# WHAT TO DO
Could you give back exactly the lines below from the one with "What is the" through the one with "The p.Asp102Asn mutation", without a single picture?

++++ EXERCISE DATA

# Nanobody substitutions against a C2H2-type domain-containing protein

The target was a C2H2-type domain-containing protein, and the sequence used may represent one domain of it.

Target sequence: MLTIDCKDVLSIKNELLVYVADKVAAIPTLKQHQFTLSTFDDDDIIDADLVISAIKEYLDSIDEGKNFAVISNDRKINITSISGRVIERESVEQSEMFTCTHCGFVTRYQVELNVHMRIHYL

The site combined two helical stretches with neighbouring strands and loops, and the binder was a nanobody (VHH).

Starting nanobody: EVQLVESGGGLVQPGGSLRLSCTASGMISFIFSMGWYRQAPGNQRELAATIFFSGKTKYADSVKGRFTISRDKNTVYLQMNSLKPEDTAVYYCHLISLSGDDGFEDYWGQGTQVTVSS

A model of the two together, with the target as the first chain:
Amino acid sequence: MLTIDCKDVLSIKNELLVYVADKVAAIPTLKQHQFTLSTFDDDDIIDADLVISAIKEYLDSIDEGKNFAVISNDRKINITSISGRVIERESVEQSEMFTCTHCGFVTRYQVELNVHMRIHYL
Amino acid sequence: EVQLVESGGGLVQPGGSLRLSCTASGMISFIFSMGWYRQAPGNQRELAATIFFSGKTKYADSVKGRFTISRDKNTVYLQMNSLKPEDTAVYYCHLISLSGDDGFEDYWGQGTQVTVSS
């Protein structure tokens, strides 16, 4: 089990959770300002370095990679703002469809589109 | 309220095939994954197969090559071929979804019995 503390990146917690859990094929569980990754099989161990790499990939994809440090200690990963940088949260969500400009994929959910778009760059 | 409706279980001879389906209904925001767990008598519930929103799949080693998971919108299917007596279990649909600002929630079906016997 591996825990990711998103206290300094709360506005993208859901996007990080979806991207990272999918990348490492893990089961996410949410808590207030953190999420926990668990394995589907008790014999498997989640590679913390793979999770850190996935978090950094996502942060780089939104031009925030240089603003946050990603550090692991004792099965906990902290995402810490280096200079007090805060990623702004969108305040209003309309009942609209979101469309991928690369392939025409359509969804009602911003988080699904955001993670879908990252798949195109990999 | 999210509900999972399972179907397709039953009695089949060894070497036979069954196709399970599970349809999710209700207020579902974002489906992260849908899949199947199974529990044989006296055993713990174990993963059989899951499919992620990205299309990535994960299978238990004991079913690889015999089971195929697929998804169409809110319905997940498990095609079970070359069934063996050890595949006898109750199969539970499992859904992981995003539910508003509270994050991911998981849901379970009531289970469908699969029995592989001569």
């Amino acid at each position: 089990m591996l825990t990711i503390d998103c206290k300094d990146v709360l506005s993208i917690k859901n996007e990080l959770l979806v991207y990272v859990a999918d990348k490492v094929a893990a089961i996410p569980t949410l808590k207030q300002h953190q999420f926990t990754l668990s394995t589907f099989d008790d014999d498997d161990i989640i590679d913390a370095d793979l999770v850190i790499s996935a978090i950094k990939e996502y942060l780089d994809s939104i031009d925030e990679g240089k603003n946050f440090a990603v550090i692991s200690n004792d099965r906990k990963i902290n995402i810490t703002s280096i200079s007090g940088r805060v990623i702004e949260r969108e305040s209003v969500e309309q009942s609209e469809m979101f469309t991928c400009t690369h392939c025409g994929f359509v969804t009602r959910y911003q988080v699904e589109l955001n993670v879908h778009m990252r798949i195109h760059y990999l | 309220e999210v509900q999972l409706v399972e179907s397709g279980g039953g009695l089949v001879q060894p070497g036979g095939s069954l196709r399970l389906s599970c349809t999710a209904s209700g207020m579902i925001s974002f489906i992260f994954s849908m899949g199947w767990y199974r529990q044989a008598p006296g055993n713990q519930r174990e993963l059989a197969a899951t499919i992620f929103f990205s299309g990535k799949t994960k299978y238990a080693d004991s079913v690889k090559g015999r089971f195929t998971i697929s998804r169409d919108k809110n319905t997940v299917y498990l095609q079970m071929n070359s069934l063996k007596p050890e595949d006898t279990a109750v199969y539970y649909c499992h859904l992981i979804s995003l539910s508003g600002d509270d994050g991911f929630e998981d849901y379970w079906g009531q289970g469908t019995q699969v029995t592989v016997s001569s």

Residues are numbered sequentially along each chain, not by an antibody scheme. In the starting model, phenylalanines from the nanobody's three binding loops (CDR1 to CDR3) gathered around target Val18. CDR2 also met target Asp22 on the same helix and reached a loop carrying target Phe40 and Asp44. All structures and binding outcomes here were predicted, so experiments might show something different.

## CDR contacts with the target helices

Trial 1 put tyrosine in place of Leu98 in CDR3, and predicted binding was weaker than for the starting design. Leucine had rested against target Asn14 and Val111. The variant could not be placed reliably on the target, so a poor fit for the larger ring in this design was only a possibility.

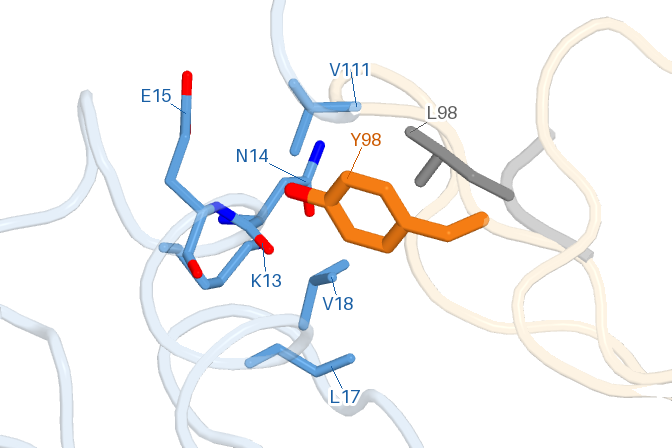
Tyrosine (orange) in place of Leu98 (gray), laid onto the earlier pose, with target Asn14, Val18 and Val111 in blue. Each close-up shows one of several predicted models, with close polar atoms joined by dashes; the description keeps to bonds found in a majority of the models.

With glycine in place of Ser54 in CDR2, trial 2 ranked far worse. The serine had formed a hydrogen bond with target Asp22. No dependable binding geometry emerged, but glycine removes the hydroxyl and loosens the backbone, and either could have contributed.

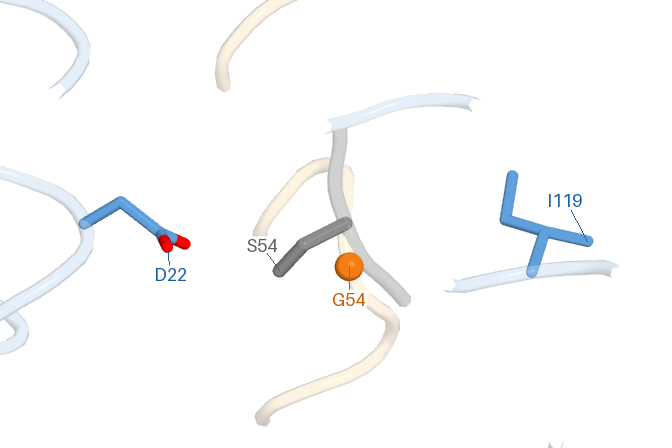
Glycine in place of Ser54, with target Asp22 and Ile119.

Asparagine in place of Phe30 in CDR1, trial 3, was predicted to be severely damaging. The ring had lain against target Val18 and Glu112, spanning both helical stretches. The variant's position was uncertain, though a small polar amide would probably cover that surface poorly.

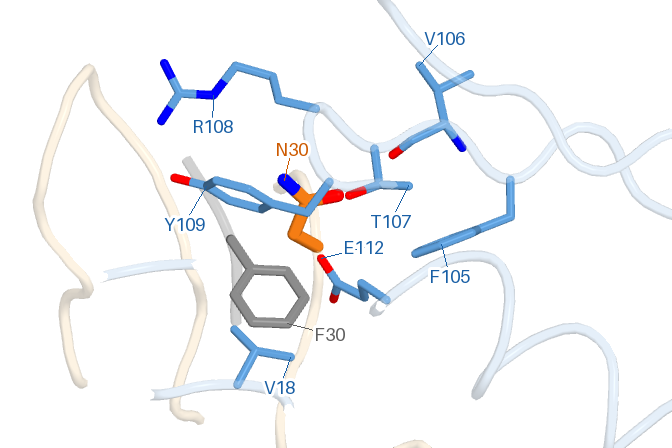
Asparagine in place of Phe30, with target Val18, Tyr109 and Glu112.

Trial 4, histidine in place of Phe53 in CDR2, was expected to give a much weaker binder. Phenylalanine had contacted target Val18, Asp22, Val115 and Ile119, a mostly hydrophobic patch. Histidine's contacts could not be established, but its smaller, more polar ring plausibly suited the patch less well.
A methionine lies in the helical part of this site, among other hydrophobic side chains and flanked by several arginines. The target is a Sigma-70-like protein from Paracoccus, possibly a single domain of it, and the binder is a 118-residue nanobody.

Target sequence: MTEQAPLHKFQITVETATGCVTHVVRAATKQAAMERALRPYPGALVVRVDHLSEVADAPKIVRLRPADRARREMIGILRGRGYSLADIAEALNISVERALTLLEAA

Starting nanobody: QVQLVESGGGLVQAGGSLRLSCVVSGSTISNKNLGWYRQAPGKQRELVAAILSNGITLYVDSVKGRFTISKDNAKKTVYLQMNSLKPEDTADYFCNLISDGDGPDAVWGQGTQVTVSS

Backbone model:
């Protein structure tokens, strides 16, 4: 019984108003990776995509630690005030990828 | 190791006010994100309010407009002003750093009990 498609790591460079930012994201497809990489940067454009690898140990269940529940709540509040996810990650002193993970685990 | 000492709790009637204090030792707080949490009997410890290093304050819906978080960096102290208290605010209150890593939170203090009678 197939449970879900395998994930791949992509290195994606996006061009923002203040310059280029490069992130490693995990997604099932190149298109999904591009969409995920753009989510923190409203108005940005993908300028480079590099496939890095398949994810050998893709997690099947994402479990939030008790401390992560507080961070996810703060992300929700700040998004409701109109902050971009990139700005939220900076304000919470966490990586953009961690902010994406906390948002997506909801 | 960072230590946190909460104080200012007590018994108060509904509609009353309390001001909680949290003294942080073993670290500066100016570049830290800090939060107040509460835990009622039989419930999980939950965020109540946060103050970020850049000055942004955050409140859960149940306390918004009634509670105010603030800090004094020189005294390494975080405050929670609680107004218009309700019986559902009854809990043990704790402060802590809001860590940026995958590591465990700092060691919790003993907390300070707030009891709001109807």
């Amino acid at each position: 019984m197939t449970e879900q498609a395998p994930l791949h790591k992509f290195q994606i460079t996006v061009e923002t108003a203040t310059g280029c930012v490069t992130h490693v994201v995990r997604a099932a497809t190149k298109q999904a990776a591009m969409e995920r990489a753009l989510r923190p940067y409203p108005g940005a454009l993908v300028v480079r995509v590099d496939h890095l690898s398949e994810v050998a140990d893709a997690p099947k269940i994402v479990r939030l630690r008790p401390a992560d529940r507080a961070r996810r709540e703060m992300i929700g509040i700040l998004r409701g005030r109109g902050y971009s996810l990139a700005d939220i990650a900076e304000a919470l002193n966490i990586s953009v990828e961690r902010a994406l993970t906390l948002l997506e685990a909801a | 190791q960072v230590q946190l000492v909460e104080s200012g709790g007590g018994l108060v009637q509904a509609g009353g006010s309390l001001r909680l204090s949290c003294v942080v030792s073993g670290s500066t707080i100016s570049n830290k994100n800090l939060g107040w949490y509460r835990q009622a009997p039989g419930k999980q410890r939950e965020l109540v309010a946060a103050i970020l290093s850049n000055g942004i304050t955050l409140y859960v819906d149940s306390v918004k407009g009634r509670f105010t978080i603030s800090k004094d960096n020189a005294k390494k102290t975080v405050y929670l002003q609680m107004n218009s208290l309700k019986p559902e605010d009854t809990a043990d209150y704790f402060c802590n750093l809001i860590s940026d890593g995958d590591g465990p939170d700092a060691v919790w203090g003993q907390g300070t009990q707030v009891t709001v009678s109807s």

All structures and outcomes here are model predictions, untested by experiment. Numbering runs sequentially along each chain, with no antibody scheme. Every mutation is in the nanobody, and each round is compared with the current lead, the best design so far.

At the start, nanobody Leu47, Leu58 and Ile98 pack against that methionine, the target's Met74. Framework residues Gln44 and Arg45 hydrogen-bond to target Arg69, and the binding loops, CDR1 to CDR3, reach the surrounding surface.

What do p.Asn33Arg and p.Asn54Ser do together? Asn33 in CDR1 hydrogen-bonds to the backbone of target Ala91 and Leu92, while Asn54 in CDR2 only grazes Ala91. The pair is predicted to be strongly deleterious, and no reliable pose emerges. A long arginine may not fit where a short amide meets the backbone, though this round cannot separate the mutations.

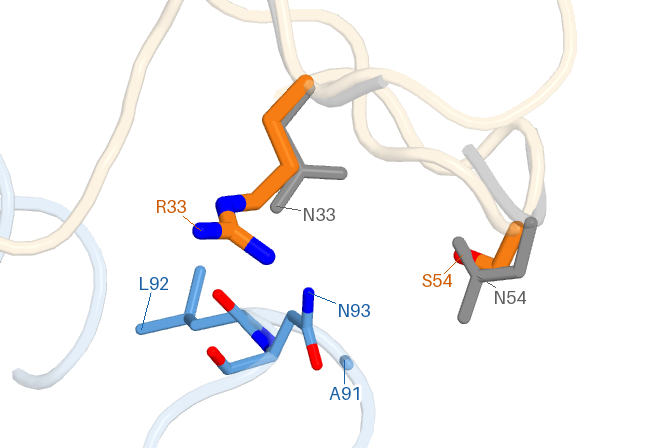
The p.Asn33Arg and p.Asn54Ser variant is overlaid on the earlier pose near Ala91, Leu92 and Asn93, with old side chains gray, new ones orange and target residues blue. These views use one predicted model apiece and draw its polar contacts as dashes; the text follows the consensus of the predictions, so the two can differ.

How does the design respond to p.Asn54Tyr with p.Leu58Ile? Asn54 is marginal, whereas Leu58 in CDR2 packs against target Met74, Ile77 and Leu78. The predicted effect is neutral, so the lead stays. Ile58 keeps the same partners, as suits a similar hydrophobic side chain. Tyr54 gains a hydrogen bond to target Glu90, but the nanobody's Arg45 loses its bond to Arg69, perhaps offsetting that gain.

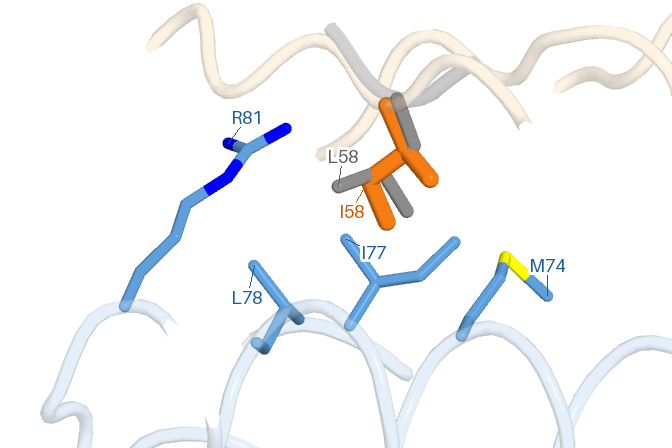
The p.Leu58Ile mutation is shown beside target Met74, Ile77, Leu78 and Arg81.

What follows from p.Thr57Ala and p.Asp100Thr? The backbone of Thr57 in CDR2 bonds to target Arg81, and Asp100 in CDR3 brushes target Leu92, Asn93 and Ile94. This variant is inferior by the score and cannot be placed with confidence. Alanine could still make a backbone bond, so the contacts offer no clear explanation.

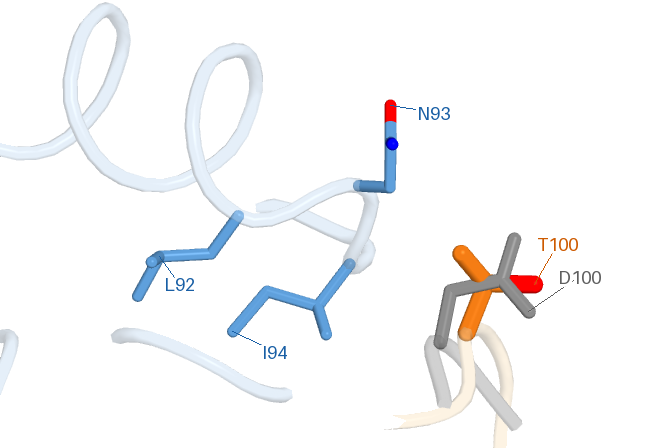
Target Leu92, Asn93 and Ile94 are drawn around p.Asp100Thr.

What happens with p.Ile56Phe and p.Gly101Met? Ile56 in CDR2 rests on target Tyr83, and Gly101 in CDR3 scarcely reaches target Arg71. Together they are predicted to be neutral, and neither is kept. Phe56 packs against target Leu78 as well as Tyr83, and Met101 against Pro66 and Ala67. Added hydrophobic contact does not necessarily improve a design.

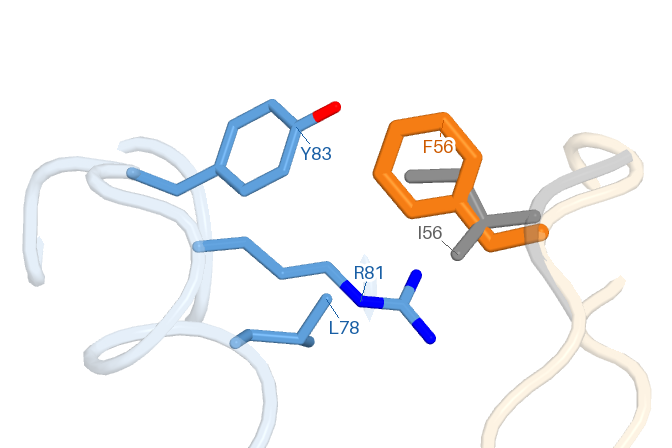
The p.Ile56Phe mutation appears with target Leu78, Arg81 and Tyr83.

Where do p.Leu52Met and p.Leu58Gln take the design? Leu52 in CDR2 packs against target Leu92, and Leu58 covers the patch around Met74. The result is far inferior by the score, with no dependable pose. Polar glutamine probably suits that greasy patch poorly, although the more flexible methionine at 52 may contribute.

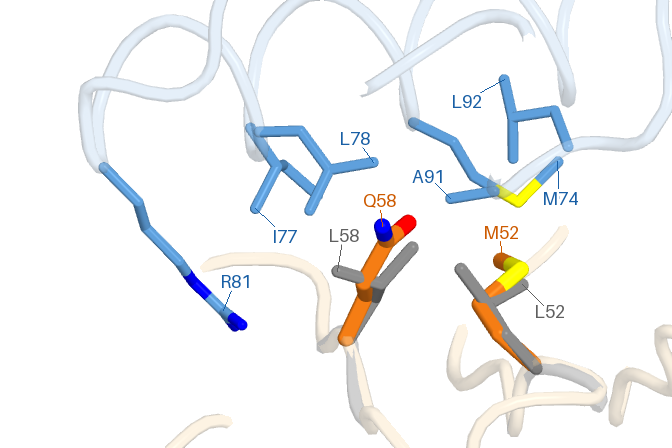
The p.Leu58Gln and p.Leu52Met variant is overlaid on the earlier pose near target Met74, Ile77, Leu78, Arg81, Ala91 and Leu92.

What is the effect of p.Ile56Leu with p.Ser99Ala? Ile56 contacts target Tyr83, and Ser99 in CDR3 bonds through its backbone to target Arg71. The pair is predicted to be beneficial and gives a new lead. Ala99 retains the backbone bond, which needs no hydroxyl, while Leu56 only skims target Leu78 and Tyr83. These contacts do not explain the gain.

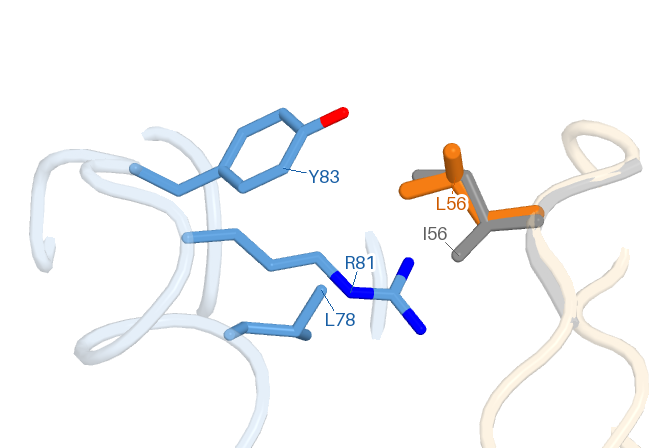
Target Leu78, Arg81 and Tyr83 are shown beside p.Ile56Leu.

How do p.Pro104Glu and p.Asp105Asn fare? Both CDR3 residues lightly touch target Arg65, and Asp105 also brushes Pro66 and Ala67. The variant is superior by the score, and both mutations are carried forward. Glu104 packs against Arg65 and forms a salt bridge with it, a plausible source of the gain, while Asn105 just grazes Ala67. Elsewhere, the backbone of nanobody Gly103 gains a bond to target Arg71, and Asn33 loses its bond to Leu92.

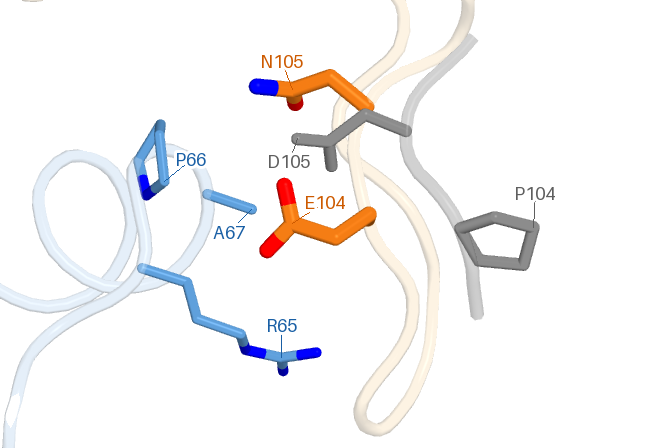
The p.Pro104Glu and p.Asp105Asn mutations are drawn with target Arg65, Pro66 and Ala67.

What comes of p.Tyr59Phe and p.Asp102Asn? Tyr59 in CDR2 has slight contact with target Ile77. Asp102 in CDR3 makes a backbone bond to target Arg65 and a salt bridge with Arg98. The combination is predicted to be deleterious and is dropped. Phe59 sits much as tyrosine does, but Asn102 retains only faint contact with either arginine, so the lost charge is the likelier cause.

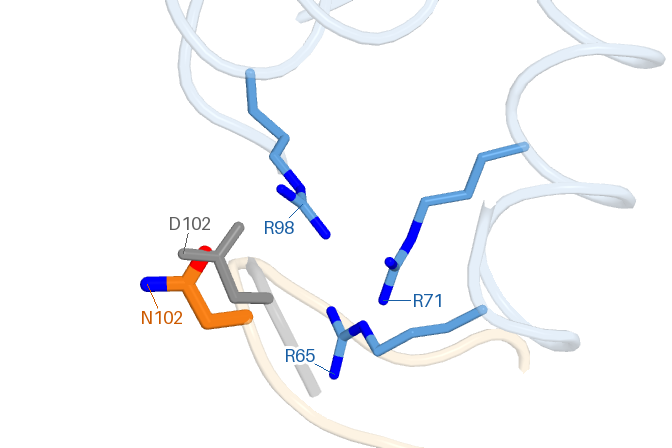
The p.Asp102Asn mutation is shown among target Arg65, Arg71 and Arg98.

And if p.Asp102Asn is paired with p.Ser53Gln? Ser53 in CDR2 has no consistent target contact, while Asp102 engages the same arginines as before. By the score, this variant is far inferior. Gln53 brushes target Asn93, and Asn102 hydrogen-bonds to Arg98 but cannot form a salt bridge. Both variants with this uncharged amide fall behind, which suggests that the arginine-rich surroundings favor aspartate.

++++++++

# TASK RESPONSE
What is the effect of p.Ile56Leu with p.Ser99Ala? Ile56 contacts target Tyr83, and Ser99 in CDR3 bonds through its backbone to target Arg71. The pair is predicted to be beneficial and gives a new lead. Ala99 retains the backbone bond, which needs no hydroxyl, while Leu56 only skims target Leu78 and Tyr83. These contacts do not explain the gain.

Target Leu78, Arg81 and Tyr83 are shown beside p.Ile56Leu.

How do p.Pro104Glu and p.Asp105Asn fare? Both CDR3 residues lightly touch target Arg65, and Asp105 also brushes Pro66 and Ala67. The variant is superior by the score, and both mutations are carried forward. Glu104 packs against Arg65 and forms a salt bridge with it, a plausible source of the gain, while Asn105 just grazes Ala67. Elsewhere, the backbone of nanobody Gly103 gains a bond to target Arg71, and Asn33 loses its bond to Leu92.

The p.Pro104Glu and p.Asp105Asn mutations are drawn with target Arg65, Pro66 and Ala67.

What comes of p.Tyr59Phe and p.Asp102Asn? Tyr59 in CDR2 has slight contact with target Ile77. Asp102 in CDR3 makes a backbone bond to target Arg65 and a salt bridge with Arg98. The combination is predicted to be deleterious and is dropped. Phe59 sits much as tyrosine does, but Asn102 retains only faint contact with either arginine, so the lost charge is the likelier cause.

The p.Asp102Asn mutation is shown among target Arg65, Arg71 and Arg98.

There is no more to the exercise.